The history of Menephtah is that of a mean and cowardly prince. Dreams forbade him to share the perils of his army; a prophecy induced him to submit to exile, until his firstborn was of age to recover his dominions for him; and all we know of him is admirably suited to the character represented in this narrative. He will now submit once more, and this time every one shall go; yet he cannot make a frank concession: the flocks and herds (most valuable after the ravages of the murrain and the hail) must remain as a hostage for their return. But Moses is inflexible: not a hoof shall be left behind; and then the frenzy of a baffled autocrat breaks out into wild menaces; "Get thee from me; take heed to thyself; see my face no more; for in the day thou seest my face thou shalt die." The assent of Moses was grim: the rupture was complete. And when they once more met, it was the king that had changed his purpose, and on his face, not that of Moses, was the pallor of impending death.
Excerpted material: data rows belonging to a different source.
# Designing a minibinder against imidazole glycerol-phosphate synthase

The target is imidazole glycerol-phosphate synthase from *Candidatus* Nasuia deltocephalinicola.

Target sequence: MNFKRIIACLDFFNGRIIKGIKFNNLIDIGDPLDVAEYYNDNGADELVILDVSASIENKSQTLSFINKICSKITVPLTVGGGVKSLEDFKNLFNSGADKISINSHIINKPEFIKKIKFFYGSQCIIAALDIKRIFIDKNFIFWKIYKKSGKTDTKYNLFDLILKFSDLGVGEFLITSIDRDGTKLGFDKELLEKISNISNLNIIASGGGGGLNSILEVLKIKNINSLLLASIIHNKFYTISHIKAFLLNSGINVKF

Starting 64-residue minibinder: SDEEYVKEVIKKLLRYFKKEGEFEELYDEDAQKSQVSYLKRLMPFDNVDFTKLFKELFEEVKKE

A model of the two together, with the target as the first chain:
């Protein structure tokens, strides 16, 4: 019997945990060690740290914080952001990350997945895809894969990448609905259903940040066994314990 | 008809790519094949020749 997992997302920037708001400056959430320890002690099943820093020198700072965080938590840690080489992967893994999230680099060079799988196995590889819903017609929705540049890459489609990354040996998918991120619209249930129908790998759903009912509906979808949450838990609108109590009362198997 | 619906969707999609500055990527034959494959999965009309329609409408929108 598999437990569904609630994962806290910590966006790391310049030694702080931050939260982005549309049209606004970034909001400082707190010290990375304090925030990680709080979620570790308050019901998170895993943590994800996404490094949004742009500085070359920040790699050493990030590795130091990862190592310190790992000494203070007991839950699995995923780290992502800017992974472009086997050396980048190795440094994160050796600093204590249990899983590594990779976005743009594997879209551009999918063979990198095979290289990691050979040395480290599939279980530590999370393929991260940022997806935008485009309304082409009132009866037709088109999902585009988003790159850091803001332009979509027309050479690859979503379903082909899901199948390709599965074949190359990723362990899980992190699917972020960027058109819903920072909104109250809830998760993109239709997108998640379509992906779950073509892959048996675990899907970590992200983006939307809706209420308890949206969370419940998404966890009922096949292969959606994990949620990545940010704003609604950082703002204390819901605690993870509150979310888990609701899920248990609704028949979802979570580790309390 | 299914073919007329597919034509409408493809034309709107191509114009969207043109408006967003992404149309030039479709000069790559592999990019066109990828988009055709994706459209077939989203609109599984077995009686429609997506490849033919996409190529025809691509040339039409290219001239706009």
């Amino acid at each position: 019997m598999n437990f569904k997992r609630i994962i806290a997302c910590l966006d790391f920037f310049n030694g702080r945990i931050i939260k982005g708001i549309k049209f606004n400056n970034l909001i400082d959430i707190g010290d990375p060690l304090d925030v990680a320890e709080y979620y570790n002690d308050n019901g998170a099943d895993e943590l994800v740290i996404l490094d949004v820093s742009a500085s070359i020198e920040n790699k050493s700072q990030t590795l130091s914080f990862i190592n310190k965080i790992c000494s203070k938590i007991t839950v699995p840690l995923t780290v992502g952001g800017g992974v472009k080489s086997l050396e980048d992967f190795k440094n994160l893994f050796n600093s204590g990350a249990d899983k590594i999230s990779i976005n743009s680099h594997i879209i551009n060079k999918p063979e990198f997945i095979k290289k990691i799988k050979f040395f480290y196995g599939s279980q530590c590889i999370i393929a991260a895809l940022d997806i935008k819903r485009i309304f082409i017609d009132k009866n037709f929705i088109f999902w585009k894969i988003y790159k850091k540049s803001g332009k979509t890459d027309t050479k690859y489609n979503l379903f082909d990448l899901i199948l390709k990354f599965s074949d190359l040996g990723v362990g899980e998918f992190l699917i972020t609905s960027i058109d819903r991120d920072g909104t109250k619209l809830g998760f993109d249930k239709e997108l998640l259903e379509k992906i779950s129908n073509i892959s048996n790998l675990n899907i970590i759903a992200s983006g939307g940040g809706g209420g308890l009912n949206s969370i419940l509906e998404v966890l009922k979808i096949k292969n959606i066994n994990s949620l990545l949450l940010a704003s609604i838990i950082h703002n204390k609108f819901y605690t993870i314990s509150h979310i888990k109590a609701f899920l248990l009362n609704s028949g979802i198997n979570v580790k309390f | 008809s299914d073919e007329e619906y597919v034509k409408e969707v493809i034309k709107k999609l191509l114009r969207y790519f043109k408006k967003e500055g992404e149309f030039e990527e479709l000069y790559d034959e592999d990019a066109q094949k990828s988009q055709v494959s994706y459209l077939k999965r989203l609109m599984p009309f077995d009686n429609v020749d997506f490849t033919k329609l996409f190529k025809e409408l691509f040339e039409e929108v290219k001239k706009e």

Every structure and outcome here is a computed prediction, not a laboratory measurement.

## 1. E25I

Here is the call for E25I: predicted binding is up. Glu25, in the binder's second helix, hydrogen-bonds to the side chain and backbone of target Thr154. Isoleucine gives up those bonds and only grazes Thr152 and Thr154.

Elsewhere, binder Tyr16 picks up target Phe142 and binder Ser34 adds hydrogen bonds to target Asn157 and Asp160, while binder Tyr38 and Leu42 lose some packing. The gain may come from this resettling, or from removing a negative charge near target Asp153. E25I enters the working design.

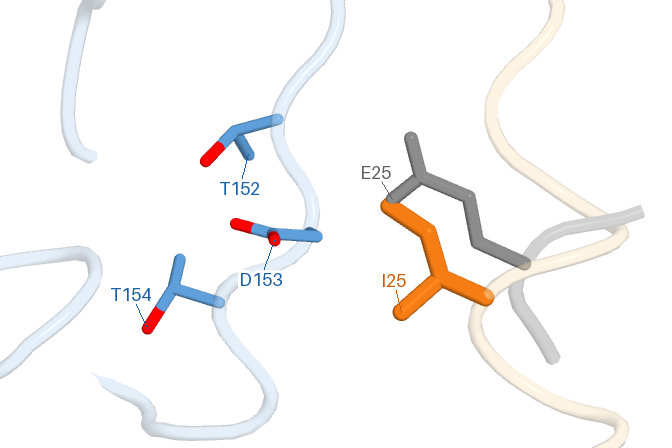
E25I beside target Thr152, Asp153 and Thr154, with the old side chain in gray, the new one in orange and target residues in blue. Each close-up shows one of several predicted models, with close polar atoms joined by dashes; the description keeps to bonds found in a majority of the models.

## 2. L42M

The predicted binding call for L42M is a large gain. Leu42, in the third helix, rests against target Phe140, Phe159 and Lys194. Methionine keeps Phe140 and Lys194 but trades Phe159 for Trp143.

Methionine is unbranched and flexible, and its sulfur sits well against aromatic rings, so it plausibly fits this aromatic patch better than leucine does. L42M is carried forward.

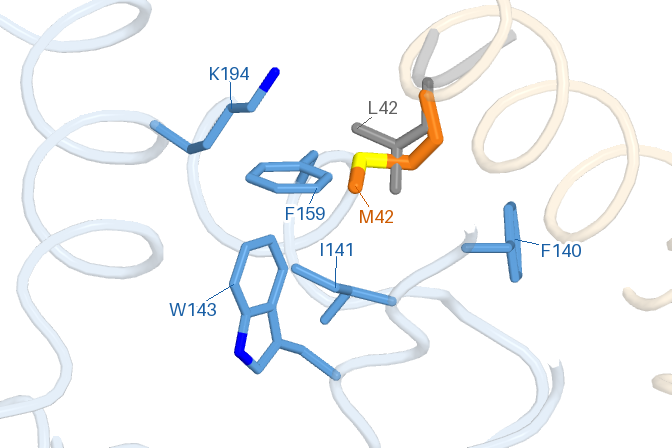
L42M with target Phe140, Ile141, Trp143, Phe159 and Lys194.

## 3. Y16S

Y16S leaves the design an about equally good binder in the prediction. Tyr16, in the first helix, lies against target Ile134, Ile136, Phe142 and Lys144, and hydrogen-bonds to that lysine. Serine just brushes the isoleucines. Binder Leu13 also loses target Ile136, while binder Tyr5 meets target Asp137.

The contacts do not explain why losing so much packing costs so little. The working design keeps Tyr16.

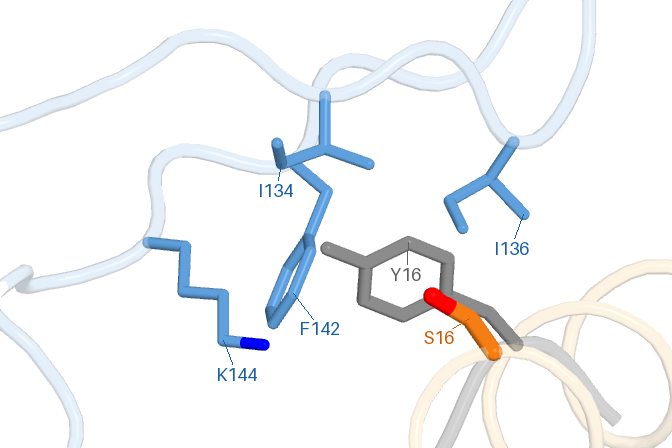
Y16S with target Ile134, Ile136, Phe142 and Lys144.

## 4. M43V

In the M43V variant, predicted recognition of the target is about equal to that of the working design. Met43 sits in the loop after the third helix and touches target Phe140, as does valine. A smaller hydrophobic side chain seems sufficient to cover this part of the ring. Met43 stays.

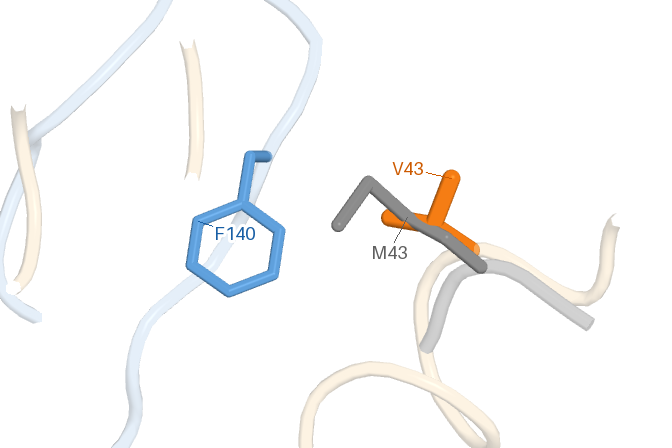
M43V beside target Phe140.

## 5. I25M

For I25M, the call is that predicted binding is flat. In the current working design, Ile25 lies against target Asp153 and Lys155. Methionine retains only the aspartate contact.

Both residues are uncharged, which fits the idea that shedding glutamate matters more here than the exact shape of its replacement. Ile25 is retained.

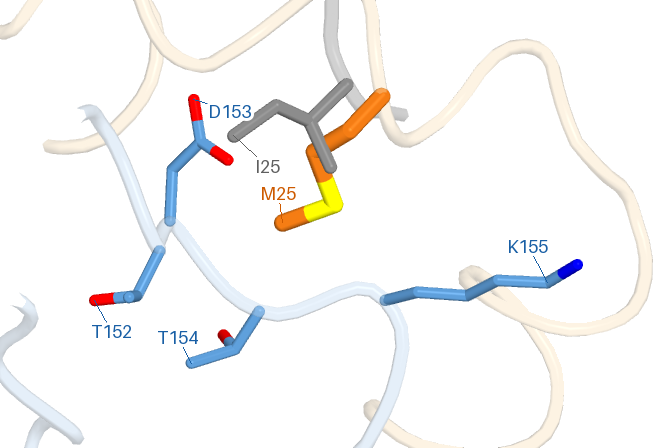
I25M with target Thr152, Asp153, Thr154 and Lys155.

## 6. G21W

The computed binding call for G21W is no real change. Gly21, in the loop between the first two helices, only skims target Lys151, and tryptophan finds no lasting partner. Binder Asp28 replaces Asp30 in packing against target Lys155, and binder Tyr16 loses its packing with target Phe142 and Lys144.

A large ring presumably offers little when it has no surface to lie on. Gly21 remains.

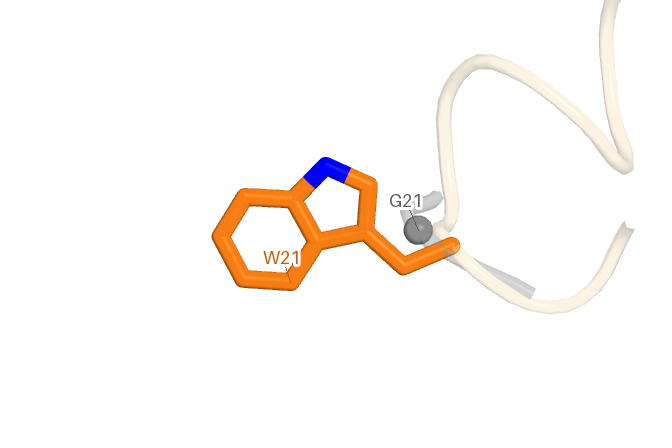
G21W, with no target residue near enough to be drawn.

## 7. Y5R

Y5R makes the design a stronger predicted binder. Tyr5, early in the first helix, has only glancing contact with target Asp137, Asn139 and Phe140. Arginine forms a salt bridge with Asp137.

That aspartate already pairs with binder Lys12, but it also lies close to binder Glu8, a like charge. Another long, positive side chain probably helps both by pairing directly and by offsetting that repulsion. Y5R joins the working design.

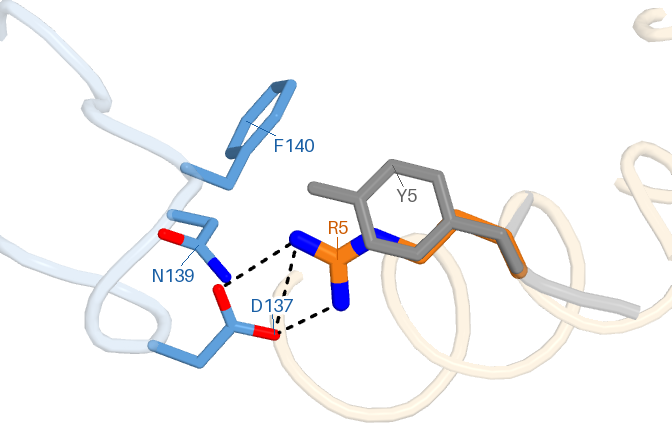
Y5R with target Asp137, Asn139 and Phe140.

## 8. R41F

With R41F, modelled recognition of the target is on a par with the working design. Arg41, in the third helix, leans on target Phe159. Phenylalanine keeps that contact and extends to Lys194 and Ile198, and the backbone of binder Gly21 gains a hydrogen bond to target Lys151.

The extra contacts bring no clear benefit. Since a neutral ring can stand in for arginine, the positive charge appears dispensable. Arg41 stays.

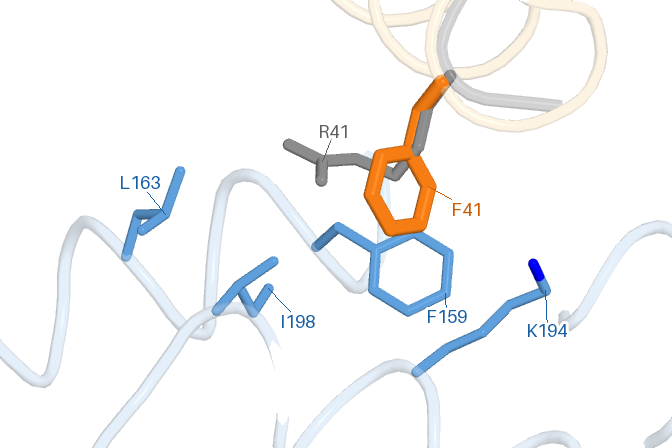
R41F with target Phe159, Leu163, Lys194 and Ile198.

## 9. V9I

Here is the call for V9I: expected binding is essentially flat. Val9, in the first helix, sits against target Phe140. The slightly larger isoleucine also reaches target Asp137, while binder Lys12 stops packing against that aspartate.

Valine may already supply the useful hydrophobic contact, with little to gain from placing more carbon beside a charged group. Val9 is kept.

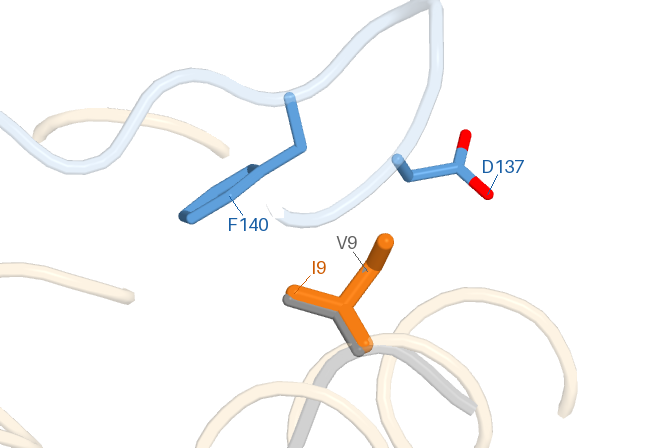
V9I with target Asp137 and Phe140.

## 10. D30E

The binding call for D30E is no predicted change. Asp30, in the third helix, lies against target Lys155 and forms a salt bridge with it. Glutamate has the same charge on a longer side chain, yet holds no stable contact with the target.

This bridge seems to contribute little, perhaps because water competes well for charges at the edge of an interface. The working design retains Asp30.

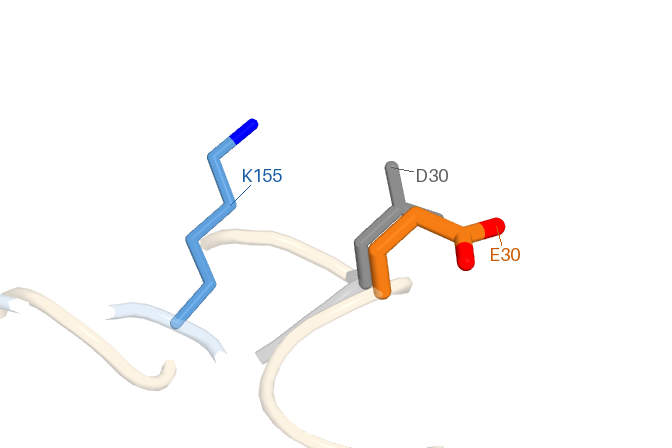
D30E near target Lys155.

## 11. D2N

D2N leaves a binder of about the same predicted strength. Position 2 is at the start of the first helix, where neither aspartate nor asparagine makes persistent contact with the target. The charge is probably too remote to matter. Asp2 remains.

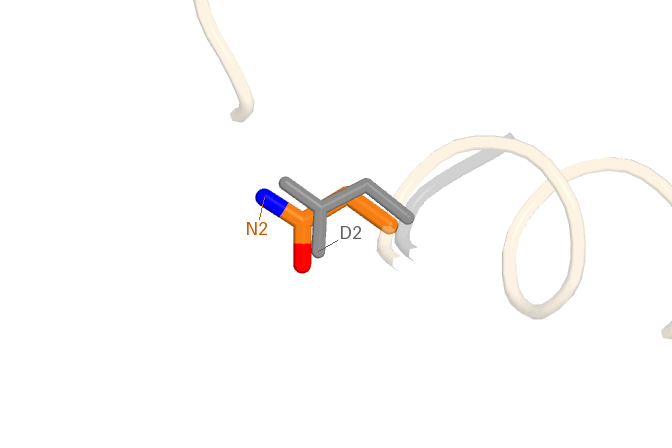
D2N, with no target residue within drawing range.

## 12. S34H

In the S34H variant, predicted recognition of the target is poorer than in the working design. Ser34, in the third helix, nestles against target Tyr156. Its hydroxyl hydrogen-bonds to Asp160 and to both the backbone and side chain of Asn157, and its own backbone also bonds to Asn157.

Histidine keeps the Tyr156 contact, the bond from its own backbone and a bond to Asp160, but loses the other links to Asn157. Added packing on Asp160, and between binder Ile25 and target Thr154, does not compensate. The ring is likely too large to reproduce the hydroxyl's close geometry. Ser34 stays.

In the conduct of the prophet, all through these stormy scenes, we see the difference between a meek spirit and a craven one. He was always ready to intercede; he never "reviles the ruler," nor transgresses the limits of courtesy toward his superior in rank; and yet he never falters, nor compromises, nor fails to represent worthily the awful Power he represents.
In the series of sharp contrasts, all the true dignity is with the servant of God, all the meanness and the shame with the proud king, who begins by insulting him, goes on to impose on him, and ends by the most ignominious of surrenders, crowned with the most abortive of treacheries and the most abject of defeats.
FOOTNOTES:
[19] Such is probably not the meaning in Psalms 78:49 (see R.V.), though from it the tradition may have sprung.